■ **Provided entries**

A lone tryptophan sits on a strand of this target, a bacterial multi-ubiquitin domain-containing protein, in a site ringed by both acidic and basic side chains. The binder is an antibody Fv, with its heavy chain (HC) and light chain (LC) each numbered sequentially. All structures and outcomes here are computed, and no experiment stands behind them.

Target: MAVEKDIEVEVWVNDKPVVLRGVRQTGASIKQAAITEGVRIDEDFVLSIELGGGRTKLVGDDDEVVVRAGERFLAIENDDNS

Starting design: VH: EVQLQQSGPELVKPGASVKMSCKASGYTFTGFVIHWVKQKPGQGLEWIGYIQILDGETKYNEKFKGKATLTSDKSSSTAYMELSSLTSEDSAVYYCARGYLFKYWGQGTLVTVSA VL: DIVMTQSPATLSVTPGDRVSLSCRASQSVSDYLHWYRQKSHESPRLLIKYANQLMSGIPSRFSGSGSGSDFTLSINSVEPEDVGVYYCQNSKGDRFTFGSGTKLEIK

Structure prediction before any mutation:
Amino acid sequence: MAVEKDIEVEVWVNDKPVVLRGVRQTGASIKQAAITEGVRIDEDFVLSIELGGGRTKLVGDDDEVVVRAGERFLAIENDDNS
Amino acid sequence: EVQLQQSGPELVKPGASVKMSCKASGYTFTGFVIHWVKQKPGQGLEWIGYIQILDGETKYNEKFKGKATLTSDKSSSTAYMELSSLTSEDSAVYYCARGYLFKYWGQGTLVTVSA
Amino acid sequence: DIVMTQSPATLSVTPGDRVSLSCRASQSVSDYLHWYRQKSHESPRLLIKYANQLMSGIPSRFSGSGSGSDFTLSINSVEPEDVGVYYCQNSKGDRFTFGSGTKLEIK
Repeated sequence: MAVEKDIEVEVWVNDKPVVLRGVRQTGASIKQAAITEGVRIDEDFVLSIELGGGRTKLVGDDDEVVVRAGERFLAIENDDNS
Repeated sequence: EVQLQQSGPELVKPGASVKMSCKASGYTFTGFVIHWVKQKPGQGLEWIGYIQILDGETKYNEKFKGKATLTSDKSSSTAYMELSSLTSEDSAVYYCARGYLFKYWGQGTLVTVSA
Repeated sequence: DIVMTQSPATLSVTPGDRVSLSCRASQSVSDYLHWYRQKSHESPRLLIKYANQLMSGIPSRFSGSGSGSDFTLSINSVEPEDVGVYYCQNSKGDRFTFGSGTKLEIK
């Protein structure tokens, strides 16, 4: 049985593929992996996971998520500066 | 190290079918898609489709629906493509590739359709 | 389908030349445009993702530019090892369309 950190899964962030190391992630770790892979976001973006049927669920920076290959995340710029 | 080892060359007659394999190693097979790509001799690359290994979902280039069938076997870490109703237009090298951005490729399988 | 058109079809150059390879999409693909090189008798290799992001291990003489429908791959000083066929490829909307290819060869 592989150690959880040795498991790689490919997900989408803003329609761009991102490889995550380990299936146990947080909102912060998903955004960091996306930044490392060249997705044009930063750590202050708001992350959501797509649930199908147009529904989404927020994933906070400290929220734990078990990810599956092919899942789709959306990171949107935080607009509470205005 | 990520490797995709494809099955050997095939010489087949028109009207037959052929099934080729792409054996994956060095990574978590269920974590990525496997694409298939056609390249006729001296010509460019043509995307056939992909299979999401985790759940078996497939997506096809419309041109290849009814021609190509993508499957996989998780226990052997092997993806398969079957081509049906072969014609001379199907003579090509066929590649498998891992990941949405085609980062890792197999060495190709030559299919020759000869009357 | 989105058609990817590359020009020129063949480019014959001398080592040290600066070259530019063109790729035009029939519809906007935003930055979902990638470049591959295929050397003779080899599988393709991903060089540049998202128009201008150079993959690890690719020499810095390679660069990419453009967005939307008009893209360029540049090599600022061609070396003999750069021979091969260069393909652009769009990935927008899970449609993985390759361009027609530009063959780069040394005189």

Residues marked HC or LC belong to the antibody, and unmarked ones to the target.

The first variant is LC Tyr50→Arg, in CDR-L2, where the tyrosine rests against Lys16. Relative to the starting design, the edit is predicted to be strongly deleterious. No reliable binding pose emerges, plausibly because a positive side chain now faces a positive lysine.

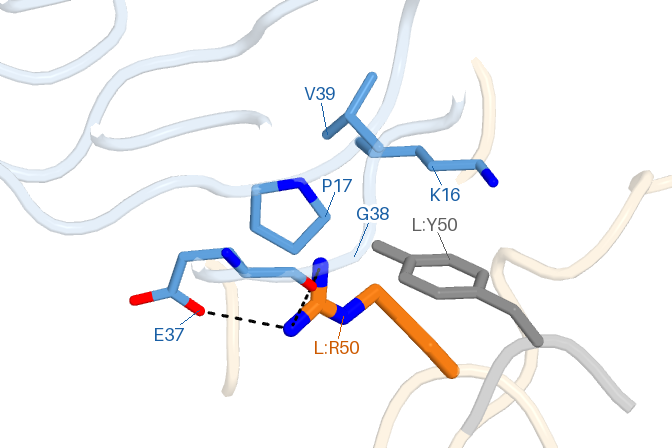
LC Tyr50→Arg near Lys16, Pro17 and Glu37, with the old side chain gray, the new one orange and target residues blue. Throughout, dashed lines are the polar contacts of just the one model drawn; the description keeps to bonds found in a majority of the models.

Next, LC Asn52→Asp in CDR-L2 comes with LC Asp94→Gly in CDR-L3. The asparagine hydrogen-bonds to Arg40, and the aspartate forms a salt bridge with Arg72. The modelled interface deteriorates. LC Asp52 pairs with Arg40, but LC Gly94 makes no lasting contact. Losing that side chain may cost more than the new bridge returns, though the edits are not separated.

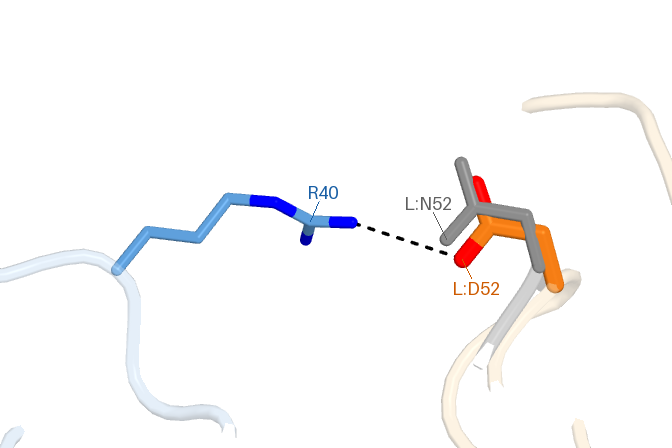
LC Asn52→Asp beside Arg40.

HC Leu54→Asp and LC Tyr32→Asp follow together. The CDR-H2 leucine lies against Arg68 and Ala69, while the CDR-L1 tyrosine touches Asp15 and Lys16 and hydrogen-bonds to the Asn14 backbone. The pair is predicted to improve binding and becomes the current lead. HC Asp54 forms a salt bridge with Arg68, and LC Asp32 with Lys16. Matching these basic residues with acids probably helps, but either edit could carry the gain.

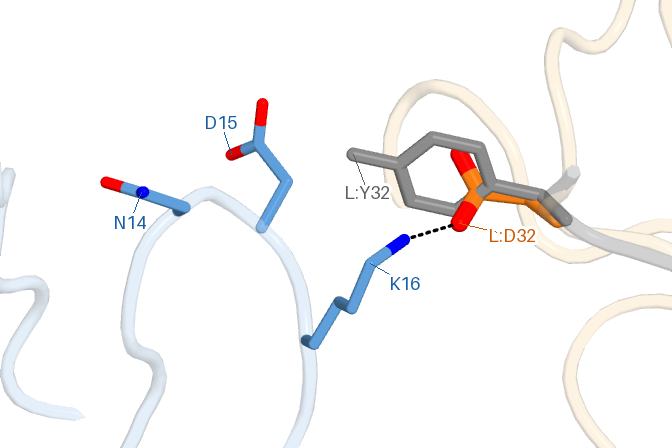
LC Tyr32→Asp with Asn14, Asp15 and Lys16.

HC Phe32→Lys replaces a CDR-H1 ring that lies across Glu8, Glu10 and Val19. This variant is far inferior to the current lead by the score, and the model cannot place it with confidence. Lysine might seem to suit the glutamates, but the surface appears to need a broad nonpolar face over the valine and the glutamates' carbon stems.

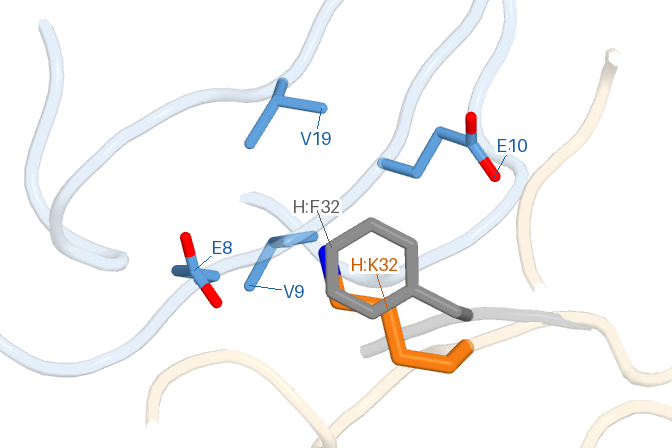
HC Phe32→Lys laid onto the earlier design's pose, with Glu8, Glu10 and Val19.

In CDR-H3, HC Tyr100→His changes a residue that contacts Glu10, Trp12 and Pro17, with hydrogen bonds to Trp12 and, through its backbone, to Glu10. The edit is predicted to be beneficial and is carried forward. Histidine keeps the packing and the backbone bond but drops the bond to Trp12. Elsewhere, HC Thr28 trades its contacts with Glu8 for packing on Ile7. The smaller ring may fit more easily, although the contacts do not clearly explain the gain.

==

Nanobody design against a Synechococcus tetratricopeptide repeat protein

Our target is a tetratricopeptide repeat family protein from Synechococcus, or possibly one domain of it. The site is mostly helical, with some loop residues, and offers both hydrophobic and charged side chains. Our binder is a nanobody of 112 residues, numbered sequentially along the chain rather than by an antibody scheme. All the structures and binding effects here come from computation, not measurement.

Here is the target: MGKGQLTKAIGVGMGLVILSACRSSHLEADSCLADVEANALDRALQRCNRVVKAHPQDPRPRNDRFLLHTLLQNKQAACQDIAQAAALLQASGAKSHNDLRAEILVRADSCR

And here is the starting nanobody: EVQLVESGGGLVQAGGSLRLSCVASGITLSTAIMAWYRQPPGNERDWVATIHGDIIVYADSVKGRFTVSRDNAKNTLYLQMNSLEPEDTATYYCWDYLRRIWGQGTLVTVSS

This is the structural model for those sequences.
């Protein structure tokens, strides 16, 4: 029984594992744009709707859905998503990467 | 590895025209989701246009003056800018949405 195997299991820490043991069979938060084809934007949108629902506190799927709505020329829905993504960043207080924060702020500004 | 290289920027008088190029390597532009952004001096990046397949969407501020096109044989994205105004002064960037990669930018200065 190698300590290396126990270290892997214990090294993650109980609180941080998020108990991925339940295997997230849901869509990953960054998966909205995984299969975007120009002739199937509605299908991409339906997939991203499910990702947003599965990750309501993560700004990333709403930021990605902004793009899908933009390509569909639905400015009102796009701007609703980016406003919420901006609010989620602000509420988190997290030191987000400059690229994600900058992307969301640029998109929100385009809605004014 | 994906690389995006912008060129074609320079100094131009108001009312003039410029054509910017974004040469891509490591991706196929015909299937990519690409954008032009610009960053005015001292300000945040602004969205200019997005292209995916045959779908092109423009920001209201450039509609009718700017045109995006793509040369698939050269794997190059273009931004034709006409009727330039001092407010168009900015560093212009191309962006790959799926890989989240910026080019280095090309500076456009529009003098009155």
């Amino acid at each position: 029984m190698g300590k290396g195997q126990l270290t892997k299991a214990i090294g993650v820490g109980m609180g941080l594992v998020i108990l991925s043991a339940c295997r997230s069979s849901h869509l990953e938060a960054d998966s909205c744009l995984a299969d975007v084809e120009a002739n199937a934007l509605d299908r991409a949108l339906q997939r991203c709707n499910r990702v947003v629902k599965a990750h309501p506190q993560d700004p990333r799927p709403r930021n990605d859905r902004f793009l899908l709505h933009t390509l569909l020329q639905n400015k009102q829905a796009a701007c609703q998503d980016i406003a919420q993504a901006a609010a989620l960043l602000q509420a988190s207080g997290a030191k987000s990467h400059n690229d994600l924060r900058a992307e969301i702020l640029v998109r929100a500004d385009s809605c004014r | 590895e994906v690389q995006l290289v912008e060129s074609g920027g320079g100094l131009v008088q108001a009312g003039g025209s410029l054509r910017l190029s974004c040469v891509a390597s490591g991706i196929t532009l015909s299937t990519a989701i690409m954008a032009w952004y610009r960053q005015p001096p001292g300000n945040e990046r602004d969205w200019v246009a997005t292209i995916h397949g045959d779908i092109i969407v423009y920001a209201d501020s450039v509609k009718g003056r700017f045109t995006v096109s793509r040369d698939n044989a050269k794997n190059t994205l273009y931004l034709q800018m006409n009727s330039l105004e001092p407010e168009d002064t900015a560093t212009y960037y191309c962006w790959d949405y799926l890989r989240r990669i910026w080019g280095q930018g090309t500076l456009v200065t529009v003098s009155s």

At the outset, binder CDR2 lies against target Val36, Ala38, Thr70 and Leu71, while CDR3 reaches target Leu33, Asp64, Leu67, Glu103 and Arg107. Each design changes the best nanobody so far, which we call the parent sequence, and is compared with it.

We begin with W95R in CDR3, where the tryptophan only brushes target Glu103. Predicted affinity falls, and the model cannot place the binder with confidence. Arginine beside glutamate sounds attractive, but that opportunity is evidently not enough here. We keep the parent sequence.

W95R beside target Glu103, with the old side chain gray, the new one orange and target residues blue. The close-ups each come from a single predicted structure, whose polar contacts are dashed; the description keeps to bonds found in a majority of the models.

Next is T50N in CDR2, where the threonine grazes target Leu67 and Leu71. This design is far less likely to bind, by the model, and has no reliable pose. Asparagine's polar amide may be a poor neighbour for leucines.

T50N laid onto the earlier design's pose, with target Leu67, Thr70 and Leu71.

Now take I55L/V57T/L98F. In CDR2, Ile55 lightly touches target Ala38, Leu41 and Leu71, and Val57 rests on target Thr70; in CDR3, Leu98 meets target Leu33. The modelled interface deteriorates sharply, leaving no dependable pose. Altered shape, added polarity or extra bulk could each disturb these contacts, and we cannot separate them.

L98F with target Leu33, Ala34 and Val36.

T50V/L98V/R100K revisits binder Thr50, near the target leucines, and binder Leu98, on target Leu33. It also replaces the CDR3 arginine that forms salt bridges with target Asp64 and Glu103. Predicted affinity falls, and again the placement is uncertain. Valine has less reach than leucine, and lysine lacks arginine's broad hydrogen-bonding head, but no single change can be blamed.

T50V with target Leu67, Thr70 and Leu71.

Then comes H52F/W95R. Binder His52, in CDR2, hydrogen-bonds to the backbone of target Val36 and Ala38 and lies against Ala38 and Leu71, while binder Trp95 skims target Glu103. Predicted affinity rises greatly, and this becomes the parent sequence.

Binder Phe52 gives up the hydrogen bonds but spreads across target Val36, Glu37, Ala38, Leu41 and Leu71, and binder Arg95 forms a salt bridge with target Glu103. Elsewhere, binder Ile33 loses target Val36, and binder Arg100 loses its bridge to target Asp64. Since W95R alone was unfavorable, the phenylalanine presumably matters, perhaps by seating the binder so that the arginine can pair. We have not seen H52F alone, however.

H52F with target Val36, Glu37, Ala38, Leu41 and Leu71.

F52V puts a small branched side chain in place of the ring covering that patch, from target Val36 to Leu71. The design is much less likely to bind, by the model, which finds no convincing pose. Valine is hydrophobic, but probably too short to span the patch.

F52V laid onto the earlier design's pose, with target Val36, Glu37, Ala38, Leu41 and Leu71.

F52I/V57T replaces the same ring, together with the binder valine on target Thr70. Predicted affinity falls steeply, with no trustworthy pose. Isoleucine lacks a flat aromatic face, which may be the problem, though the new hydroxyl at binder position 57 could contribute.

--

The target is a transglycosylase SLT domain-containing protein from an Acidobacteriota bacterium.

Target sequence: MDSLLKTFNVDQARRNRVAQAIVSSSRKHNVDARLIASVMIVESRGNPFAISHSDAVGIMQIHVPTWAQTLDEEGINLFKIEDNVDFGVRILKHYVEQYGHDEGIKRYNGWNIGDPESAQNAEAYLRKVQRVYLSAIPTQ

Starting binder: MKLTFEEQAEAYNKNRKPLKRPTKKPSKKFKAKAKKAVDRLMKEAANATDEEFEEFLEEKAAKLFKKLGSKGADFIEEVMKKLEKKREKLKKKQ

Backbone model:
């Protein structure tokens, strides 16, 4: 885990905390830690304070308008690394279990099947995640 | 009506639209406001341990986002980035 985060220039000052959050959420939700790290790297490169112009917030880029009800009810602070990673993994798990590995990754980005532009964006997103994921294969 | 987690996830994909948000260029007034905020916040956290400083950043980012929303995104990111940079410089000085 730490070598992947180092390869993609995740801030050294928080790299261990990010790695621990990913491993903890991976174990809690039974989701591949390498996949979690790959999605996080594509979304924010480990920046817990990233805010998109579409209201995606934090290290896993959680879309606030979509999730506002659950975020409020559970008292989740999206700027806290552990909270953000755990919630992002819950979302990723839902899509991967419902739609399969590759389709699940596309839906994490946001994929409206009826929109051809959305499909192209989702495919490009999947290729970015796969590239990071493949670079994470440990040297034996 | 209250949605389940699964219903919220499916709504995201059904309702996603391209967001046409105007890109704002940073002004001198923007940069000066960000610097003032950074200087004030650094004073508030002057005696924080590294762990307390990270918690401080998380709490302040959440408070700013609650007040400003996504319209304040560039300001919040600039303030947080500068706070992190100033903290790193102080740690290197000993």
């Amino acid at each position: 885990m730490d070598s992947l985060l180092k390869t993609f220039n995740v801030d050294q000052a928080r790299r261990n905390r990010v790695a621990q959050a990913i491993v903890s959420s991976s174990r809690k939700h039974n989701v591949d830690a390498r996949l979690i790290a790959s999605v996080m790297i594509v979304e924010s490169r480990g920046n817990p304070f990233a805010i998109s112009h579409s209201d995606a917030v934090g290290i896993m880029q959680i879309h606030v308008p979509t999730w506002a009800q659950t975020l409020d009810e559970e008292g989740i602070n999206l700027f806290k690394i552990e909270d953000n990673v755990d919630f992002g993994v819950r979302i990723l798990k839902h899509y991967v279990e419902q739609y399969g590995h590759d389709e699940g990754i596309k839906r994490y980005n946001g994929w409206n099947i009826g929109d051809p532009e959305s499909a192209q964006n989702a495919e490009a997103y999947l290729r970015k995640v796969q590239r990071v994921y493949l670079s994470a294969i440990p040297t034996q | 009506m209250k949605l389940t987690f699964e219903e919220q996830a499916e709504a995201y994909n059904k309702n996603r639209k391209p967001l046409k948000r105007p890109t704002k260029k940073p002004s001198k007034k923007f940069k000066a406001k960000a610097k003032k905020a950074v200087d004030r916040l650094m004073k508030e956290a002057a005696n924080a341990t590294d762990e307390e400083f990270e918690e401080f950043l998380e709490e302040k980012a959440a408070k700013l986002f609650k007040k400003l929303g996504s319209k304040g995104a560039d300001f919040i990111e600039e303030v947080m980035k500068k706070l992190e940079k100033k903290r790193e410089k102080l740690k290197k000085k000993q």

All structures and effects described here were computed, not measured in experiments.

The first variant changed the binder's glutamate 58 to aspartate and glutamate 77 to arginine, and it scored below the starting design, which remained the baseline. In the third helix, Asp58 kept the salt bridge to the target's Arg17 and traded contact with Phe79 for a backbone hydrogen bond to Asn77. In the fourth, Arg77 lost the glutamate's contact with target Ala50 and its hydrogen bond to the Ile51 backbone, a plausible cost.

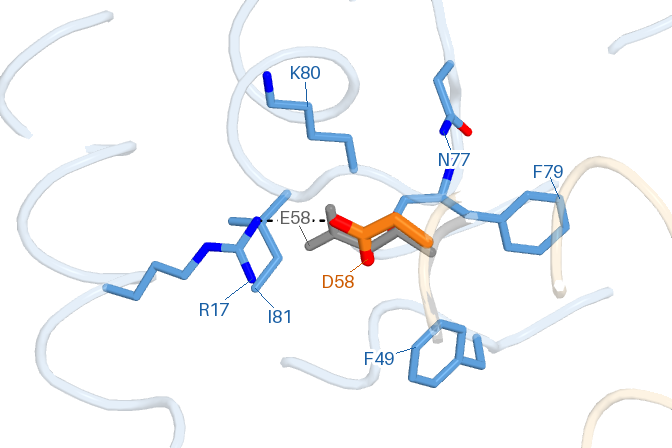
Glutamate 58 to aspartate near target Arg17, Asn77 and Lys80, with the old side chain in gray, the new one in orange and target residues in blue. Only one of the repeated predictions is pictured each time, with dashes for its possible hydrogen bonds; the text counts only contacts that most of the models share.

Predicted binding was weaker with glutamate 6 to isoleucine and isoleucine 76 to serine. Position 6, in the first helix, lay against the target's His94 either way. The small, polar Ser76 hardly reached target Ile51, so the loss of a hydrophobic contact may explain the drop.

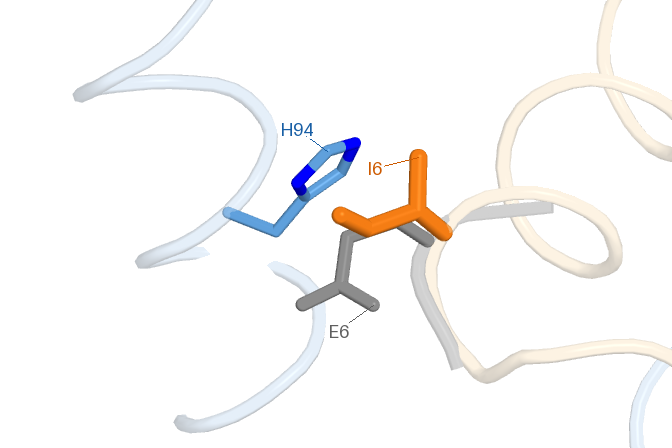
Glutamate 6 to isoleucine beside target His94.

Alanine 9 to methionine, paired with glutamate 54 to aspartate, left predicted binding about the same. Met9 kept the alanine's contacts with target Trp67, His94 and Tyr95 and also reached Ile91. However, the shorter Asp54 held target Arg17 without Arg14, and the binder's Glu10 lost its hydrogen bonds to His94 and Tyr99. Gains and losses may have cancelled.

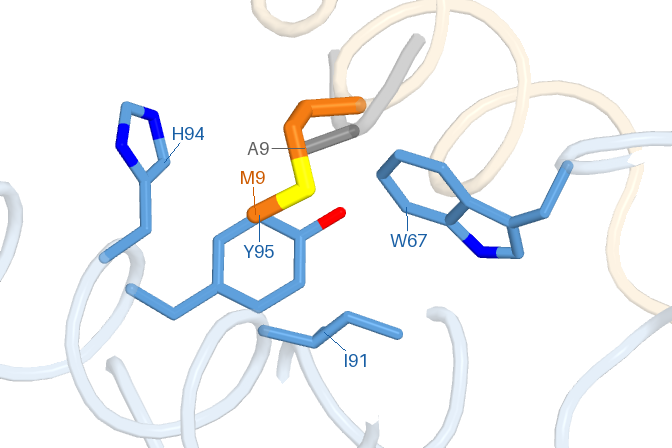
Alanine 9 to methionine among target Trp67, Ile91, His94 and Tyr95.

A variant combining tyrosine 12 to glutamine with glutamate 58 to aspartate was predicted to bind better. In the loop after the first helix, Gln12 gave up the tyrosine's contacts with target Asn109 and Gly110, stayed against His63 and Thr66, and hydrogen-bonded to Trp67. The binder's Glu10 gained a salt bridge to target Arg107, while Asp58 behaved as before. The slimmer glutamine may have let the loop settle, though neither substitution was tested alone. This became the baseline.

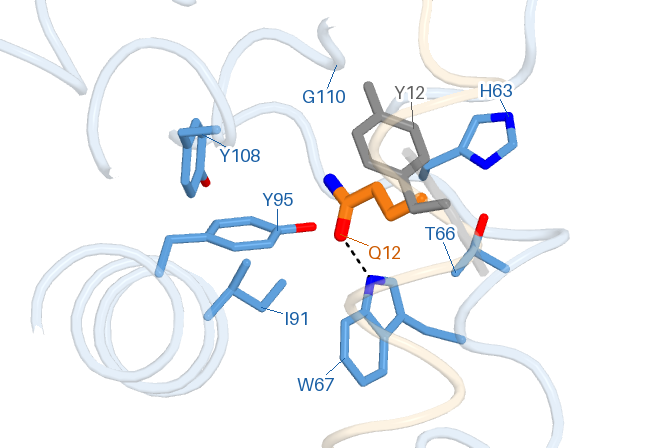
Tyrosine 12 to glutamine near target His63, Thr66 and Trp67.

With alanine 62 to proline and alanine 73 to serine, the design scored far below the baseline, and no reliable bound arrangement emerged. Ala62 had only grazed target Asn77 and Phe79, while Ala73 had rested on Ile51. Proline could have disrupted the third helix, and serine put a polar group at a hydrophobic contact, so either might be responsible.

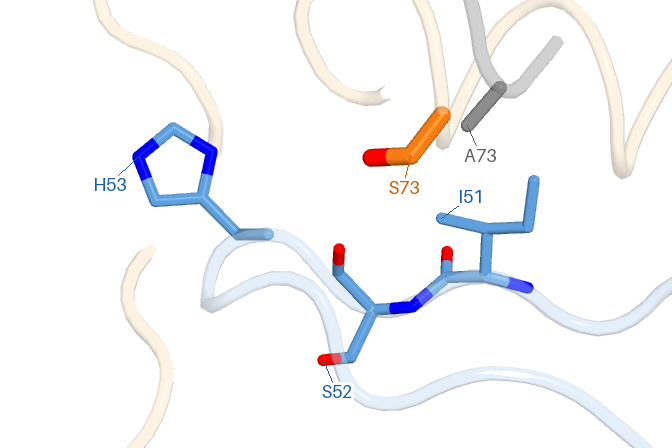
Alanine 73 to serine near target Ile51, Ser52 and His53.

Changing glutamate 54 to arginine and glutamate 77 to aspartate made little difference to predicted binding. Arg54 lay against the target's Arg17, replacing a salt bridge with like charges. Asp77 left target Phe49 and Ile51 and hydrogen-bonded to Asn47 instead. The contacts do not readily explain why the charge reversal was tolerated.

■ **Task item**
Check every line of the data, and copy the ones that contain "site".

■ **The completed task**
A lone tryptophan sits on a strand of this target, a bacterial multi-ubiquitin domain-containing protein, in a site ringed by both acidic and basic side chains. The binder is an antibody Fv, with its heavy chain (HC) and light chain (LC) each numbered sequentially. All structures and outcomes here are computed, and no experiment stands behind them.
Our target is a tetratricopeptide repeat family protein from Synechococcus, or possibly one domain of it. The site is mostly helical, with some loop residues, and offers both hydrophobic and charged side chains. Our binder is a nanobody of 112 residues, numbered sequentially along the chain rather than by an antibody scheme. All the structures and binding effects here come from computation, not measurement.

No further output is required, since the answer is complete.